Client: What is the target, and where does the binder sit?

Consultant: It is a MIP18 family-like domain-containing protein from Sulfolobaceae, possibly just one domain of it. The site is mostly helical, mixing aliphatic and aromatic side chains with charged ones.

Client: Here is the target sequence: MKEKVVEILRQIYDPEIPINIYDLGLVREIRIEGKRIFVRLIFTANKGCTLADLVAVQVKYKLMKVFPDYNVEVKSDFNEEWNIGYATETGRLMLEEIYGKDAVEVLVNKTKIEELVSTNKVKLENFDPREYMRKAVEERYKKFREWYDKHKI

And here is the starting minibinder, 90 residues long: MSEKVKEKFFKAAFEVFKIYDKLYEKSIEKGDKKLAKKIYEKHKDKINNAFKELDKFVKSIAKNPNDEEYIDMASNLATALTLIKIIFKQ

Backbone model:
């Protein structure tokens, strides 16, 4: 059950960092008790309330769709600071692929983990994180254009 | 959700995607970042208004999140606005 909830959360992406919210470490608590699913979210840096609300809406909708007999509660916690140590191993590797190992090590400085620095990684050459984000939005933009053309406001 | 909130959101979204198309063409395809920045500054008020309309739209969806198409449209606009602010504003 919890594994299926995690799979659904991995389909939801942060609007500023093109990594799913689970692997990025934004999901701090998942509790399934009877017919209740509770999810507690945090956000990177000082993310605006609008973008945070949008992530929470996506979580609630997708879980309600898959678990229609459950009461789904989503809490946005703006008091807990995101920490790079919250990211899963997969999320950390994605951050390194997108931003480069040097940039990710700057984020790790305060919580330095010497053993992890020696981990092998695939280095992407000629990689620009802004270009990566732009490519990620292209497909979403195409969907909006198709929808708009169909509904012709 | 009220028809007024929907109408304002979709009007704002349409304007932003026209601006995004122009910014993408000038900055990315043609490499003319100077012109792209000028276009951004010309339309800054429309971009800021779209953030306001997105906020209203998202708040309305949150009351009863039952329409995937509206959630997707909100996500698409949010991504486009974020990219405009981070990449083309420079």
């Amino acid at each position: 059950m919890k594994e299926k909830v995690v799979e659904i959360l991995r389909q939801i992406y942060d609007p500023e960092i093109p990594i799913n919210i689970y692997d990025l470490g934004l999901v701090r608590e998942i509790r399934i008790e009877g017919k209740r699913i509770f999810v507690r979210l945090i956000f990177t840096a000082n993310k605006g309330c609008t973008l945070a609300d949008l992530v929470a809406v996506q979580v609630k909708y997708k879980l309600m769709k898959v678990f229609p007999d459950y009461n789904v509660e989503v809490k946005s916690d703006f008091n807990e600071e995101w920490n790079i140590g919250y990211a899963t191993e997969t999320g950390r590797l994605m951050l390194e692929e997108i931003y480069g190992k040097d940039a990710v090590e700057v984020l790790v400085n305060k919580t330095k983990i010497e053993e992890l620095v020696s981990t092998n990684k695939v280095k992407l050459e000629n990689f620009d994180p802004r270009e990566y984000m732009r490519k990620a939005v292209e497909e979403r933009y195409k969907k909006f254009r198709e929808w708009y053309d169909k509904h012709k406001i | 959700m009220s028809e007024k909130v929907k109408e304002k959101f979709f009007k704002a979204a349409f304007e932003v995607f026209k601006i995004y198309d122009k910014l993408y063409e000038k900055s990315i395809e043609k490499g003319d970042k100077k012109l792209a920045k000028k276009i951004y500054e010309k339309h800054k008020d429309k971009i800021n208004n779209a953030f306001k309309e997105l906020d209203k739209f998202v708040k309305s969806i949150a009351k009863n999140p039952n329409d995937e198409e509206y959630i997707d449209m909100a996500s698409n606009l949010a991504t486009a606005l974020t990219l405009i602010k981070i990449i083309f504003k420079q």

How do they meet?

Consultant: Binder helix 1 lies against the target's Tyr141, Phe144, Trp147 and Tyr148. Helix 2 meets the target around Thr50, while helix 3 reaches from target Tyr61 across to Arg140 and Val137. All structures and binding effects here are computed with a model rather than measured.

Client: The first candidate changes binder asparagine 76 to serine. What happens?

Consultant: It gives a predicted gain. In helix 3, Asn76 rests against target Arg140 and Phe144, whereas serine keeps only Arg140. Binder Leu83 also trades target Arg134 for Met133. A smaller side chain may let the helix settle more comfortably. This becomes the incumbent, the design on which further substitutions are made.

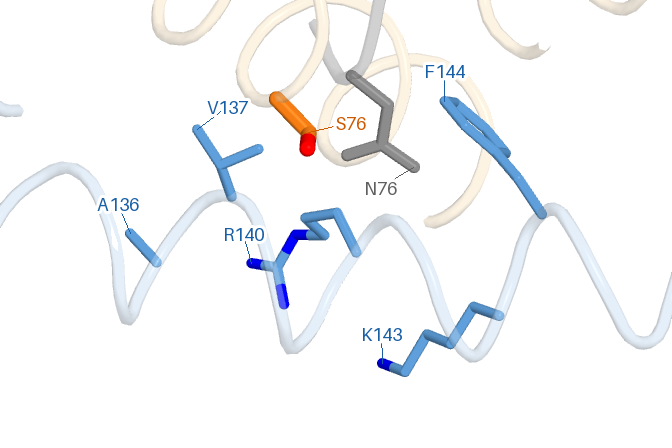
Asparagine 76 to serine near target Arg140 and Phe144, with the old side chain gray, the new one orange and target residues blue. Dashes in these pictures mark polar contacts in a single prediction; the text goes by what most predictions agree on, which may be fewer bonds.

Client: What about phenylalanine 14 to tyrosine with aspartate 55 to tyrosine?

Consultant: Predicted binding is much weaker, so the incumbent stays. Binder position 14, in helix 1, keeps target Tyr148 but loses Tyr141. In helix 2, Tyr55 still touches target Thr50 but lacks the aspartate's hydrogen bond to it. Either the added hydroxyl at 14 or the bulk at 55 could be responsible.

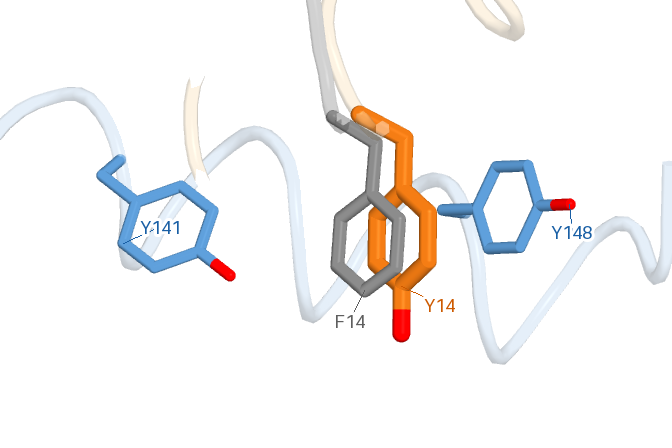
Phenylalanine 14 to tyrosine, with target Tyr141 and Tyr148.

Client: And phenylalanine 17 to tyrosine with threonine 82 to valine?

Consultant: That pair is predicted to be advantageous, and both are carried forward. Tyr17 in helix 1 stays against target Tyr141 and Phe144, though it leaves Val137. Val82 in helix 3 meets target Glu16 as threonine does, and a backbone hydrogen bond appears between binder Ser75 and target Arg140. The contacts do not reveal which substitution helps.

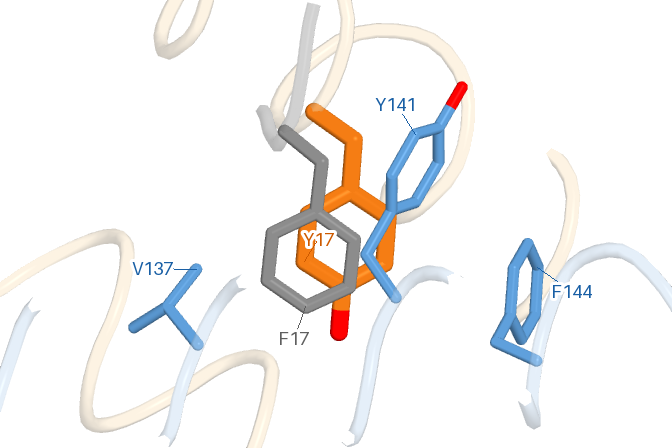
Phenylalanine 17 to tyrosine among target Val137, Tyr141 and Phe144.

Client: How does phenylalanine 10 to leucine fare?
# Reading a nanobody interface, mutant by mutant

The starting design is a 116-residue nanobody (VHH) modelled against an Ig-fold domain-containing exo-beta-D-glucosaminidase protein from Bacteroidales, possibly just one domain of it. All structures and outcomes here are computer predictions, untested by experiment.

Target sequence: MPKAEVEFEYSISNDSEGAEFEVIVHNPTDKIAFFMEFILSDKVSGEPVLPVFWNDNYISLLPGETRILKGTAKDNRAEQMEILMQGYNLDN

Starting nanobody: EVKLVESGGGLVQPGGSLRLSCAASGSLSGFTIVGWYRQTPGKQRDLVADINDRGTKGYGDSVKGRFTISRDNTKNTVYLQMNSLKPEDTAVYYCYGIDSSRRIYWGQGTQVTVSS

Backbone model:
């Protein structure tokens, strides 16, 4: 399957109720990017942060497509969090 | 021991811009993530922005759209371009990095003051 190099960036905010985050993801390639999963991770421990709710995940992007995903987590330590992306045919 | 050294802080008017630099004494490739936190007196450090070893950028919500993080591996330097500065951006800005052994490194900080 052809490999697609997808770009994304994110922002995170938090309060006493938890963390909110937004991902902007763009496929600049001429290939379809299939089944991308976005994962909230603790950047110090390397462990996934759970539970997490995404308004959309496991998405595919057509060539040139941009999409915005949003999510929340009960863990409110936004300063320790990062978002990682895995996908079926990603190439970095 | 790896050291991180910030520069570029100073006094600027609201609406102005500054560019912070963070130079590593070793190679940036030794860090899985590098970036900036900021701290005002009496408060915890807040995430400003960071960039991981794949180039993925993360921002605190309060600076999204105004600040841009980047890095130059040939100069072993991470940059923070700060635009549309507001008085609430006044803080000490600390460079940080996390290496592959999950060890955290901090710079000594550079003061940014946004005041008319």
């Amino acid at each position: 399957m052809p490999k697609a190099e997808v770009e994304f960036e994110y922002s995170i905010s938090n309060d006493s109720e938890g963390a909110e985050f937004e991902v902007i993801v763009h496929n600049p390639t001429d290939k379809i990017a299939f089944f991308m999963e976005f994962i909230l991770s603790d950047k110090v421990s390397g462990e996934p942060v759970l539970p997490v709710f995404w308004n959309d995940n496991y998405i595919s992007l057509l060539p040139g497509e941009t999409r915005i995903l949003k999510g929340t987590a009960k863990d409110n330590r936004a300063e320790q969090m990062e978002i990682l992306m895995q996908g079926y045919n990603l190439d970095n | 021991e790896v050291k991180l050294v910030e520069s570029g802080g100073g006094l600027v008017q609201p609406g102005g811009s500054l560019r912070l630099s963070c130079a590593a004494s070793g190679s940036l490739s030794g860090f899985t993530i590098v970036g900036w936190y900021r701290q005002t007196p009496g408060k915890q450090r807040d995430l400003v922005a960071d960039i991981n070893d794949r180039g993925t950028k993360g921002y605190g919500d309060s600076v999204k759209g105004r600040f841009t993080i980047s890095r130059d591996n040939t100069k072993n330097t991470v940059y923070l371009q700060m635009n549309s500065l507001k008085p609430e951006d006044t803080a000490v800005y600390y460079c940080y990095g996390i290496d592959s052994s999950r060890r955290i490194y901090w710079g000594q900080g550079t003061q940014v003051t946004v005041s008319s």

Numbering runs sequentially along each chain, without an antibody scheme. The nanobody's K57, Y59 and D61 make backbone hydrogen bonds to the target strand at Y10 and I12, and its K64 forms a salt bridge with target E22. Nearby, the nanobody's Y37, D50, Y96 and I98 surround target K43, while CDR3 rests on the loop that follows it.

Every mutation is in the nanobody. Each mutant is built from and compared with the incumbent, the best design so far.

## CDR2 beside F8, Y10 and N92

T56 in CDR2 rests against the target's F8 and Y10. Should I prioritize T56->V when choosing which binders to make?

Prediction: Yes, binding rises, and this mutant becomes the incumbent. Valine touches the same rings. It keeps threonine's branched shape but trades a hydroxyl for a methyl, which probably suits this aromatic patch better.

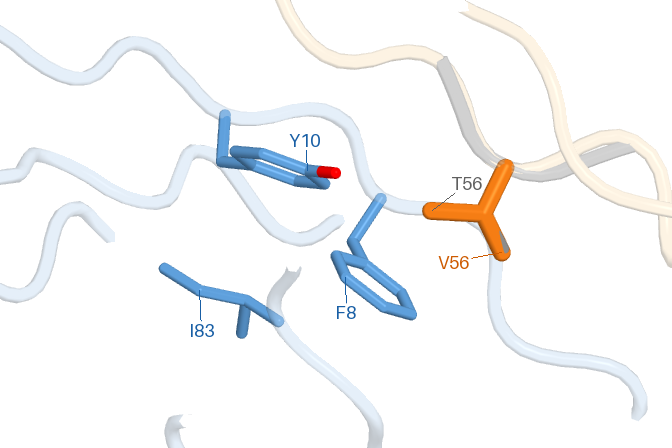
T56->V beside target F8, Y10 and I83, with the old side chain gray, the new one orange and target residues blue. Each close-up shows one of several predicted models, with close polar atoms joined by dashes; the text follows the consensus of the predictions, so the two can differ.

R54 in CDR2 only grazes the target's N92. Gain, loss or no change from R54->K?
----------
*BRIEF:*
Quote the listing above, but only from the line that shows "Phenylalanine 14 to tyrosine, with" through the line that shows "Client: And phenylalanine".

*ANSWER SECTION:*
Phenylalanine 14 to tyrosine, with target Tyr141 and Tyr148.

Client: And phenylalanine 17 to tyrosine with threonine 82 to valine?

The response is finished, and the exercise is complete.